Lomanthus is a genus of flowering plant in the family Asteraceae, with species native to north-western Argentina, Bolivia, Ecuador and Peru. The genus was established in 2009. It was split from the genus Senecio on the basis of morphological and molecular phylogenetic evidence.

==Species==
As of March 2023, Plants of the World Online accepted the following species:

- Lomanthus abadianus (DC.) B.Nord. & Pelser
- Lomanthus albaniae (H.Beltrán) B.Nord. & Pelser
- Lomanthus arnaldii (Cabrera) B.Nord. & Pelser
- Lomanthus bangii (Rusby) B.Nord. & Pelser
- Lomanthus calachaquensis (Cabrera) B.Nord.
- Lomanthus cantensis (Cabrera) P.Gonzáles
- Lomanthus cerrateae (Cabrera) B.Nord. & Pelser
- Lomanthus cuatrecasasii (Cabrera) P.Gonzáles
- Lomanthus fosbergii (Cuatrec.) B.Nord. & Pelser
- Lomanthus icaensis (H.Beltrán & A.Galán) B.Nord.

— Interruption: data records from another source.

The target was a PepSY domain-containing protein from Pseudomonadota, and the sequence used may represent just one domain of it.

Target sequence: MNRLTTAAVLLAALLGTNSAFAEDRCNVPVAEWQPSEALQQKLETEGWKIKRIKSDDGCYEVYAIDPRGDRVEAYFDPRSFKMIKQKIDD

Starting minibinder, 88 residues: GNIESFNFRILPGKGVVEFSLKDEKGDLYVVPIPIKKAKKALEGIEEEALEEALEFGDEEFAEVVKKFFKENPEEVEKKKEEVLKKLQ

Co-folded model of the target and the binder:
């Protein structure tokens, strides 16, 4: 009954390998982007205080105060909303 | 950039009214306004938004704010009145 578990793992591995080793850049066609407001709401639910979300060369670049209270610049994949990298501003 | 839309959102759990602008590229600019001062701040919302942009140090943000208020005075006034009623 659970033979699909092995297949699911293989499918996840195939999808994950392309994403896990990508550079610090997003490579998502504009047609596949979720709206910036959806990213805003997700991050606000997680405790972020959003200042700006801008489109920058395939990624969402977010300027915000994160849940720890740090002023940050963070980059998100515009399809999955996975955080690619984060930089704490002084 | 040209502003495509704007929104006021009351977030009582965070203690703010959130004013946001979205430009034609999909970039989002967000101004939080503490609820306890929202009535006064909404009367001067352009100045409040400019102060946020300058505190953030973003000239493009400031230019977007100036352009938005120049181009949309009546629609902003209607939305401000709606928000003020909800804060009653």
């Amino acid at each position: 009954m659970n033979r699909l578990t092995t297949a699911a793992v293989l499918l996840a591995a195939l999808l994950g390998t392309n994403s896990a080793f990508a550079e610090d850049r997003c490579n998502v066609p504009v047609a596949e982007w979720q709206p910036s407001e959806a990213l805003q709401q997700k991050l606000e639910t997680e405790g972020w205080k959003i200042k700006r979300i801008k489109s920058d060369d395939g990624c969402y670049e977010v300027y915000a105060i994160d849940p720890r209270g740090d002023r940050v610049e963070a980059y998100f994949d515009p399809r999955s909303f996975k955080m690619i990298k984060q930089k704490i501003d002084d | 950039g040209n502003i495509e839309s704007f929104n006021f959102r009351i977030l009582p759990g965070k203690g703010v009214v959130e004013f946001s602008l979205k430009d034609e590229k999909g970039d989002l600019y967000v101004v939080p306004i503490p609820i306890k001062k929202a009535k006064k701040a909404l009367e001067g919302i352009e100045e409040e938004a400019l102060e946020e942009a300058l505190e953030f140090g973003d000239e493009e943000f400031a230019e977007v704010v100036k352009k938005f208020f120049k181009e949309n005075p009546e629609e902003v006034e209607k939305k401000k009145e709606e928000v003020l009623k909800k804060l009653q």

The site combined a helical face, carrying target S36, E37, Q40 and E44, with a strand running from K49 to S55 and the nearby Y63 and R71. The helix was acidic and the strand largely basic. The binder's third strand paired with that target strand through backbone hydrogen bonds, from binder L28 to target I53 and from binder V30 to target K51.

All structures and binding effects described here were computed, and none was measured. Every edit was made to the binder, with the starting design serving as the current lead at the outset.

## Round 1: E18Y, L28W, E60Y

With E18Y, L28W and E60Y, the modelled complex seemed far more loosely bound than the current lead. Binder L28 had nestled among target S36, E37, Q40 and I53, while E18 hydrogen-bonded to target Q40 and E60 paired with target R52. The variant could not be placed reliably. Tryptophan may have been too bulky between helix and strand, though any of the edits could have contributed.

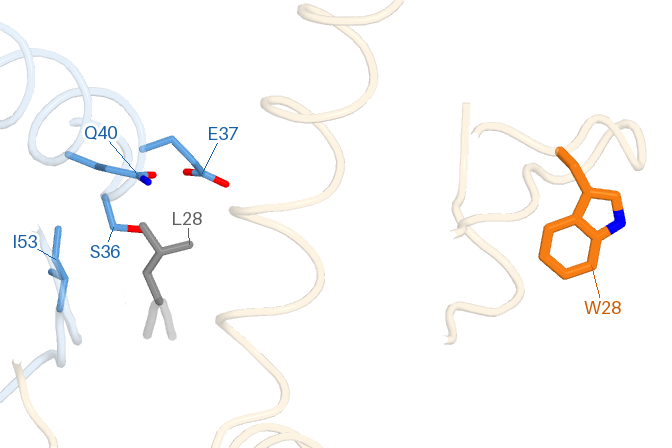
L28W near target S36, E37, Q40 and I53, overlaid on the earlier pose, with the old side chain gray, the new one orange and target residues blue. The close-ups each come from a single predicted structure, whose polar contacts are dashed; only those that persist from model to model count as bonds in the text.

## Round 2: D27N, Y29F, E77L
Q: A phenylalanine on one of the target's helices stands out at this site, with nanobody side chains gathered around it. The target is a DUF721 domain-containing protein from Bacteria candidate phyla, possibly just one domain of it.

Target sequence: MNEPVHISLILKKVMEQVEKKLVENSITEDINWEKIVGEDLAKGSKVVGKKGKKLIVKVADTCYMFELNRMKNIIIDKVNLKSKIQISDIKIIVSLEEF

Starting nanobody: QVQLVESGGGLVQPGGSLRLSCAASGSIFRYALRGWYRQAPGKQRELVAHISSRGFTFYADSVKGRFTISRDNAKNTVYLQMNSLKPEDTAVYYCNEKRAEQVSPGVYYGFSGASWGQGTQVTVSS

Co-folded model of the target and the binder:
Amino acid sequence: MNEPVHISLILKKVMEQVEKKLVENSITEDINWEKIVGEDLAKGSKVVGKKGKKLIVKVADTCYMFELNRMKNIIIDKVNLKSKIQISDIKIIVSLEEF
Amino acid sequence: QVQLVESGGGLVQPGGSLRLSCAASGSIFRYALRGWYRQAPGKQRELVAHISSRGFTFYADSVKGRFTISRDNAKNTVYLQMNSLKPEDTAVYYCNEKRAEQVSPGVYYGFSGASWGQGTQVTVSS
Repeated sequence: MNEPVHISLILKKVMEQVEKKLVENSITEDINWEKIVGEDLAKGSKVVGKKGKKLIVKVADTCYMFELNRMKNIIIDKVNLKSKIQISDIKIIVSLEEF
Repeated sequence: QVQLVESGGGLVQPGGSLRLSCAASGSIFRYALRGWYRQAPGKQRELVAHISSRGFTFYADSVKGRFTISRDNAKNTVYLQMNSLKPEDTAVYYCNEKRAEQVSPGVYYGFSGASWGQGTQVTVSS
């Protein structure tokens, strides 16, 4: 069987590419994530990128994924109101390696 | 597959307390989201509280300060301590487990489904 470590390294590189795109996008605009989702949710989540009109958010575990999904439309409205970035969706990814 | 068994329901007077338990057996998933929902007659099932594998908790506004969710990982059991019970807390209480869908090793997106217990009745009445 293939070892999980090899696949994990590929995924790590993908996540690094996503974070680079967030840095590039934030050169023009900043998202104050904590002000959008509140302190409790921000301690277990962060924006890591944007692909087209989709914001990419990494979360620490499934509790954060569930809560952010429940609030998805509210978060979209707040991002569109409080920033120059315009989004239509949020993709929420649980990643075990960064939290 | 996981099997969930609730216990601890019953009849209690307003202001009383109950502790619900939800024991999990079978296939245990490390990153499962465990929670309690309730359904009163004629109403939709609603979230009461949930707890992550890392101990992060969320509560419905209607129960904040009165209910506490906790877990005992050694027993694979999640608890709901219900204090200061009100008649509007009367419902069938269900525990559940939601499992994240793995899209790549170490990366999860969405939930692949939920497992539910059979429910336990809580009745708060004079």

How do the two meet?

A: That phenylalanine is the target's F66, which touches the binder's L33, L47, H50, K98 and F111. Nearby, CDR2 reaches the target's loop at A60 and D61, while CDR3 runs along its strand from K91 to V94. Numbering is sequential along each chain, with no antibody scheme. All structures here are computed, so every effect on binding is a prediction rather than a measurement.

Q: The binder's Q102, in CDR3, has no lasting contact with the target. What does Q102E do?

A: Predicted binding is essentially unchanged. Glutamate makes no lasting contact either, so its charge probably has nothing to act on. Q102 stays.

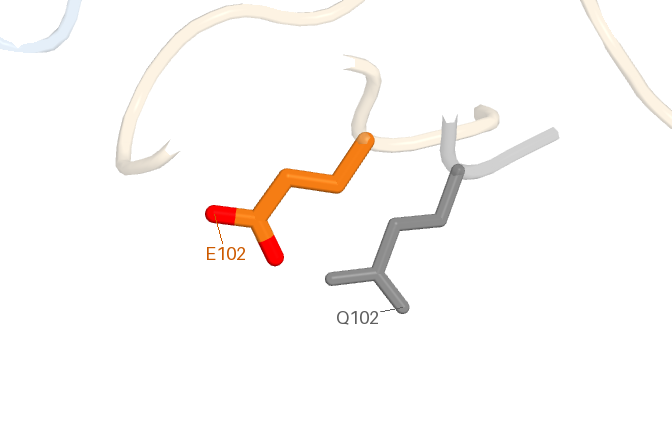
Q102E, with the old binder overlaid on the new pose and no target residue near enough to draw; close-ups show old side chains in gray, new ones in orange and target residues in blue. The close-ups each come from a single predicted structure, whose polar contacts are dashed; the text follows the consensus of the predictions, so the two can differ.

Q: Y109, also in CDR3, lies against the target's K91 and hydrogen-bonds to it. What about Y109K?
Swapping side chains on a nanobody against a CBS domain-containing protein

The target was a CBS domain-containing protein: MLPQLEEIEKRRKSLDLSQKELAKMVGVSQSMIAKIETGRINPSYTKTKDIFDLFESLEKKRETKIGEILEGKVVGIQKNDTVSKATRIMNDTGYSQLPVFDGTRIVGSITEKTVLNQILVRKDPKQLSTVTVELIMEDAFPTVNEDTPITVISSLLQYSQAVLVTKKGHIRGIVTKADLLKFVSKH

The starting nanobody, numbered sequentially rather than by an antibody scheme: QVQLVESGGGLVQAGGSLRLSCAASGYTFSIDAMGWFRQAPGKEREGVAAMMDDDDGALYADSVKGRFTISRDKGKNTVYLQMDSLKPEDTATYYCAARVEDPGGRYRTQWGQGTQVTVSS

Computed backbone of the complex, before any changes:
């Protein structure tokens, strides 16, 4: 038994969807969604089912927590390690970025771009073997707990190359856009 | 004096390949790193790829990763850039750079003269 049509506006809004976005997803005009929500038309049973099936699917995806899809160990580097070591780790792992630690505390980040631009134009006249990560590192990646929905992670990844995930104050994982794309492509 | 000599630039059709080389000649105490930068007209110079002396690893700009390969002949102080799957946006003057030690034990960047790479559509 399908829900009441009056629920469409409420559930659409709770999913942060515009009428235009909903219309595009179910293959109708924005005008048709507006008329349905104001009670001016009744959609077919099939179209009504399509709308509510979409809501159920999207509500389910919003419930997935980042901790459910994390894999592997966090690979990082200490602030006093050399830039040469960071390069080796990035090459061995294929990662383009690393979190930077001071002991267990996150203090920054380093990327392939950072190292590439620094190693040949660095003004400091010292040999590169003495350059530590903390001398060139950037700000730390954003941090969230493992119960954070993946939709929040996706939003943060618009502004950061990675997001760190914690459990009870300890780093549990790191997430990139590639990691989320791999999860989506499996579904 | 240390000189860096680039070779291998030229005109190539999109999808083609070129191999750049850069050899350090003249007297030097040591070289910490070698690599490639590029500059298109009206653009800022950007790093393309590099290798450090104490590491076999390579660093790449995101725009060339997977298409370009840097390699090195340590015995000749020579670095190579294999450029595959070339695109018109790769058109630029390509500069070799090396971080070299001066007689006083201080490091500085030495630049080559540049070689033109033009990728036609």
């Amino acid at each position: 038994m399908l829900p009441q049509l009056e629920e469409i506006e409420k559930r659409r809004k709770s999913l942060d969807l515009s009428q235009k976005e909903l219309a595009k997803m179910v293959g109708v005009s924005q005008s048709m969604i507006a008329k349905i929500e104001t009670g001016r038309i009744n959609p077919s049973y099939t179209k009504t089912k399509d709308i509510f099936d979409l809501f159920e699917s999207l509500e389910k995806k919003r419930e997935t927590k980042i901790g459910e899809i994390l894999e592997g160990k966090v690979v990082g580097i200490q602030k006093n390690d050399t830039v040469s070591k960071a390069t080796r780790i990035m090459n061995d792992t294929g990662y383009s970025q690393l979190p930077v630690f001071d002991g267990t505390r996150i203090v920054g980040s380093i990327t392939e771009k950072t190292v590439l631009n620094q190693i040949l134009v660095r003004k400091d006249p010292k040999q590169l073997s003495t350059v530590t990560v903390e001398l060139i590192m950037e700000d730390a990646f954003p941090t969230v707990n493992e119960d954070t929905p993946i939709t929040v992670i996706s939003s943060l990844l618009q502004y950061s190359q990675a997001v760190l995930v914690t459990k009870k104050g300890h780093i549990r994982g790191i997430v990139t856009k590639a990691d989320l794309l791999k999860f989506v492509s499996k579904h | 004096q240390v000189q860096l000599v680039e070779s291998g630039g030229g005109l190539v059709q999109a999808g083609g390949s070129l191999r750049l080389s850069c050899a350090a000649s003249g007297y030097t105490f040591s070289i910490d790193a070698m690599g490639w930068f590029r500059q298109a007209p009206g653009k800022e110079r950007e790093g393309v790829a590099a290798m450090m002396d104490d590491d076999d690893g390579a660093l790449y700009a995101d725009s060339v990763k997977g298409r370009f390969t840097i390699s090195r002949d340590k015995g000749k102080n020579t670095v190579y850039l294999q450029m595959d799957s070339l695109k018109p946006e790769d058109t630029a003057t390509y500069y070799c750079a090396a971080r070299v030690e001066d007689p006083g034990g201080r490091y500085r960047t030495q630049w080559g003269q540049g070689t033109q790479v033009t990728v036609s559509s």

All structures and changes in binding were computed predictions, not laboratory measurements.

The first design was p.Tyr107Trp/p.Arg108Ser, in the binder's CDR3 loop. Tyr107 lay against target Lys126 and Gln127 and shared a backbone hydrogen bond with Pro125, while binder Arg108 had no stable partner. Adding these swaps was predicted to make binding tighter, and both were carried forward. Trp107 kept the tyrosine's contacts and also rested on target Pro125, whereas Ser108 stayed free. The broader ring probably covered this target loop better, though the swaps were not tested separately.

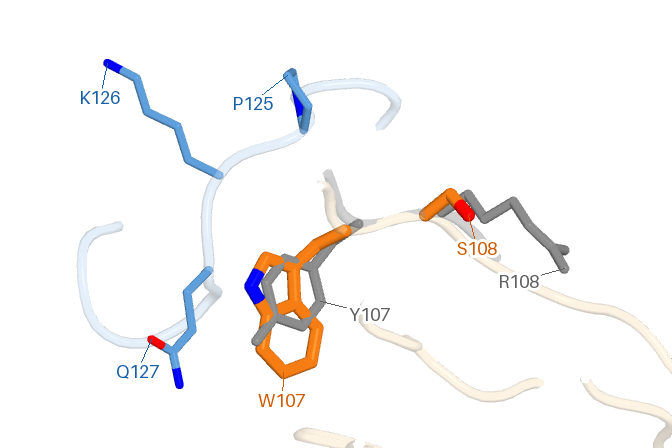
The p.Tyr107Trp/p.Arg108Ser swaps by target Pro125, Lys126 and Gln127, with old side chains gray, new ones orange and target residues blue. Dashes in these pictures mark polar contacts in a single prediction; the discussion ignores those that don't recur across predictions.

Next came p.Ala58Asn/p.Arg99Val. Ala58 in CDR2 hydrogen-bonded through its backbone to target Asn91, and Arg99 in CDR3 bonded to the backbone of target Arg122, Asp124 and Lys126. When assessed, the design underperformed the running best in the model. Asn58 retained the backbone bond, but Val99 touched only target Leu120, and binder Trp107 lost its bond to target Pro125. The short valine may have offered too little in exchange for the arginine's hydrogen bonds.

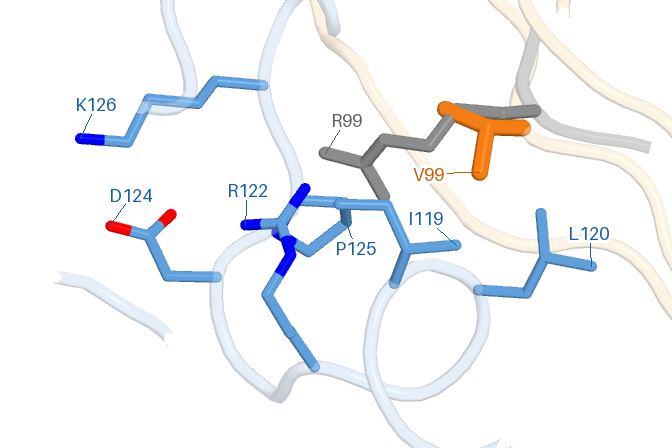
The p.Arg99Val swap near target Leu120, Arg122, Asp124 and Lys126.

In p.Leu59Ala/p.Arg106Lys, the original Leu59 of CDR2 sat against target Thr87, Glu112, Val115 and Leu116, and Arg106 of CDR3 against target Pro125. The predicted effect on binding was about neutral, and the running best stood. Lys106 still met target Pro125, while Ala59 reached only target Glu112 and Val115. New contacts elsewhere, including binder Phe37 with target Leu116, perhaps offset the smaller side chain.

- Lomanthus infernalis (Cabrera) H.Beltrán
- Lomanthus lomincola (Cabrera) B.Nord. & Pelser
- Lomanthus mollendoensis (Cabrera) B.Nord.
- Lomanthus okopanus (Cabrera) B.Nord.
- Lomanthus putcalensis (Hieron.) B.Nord.
- Lomanthus subcandidus (A.Gray) B.Nord.
- Lomanthus tovarii (Cabrera) B.Nord. & Pelser
- Lomanthus truxillensis (Cabrera) B.Nord.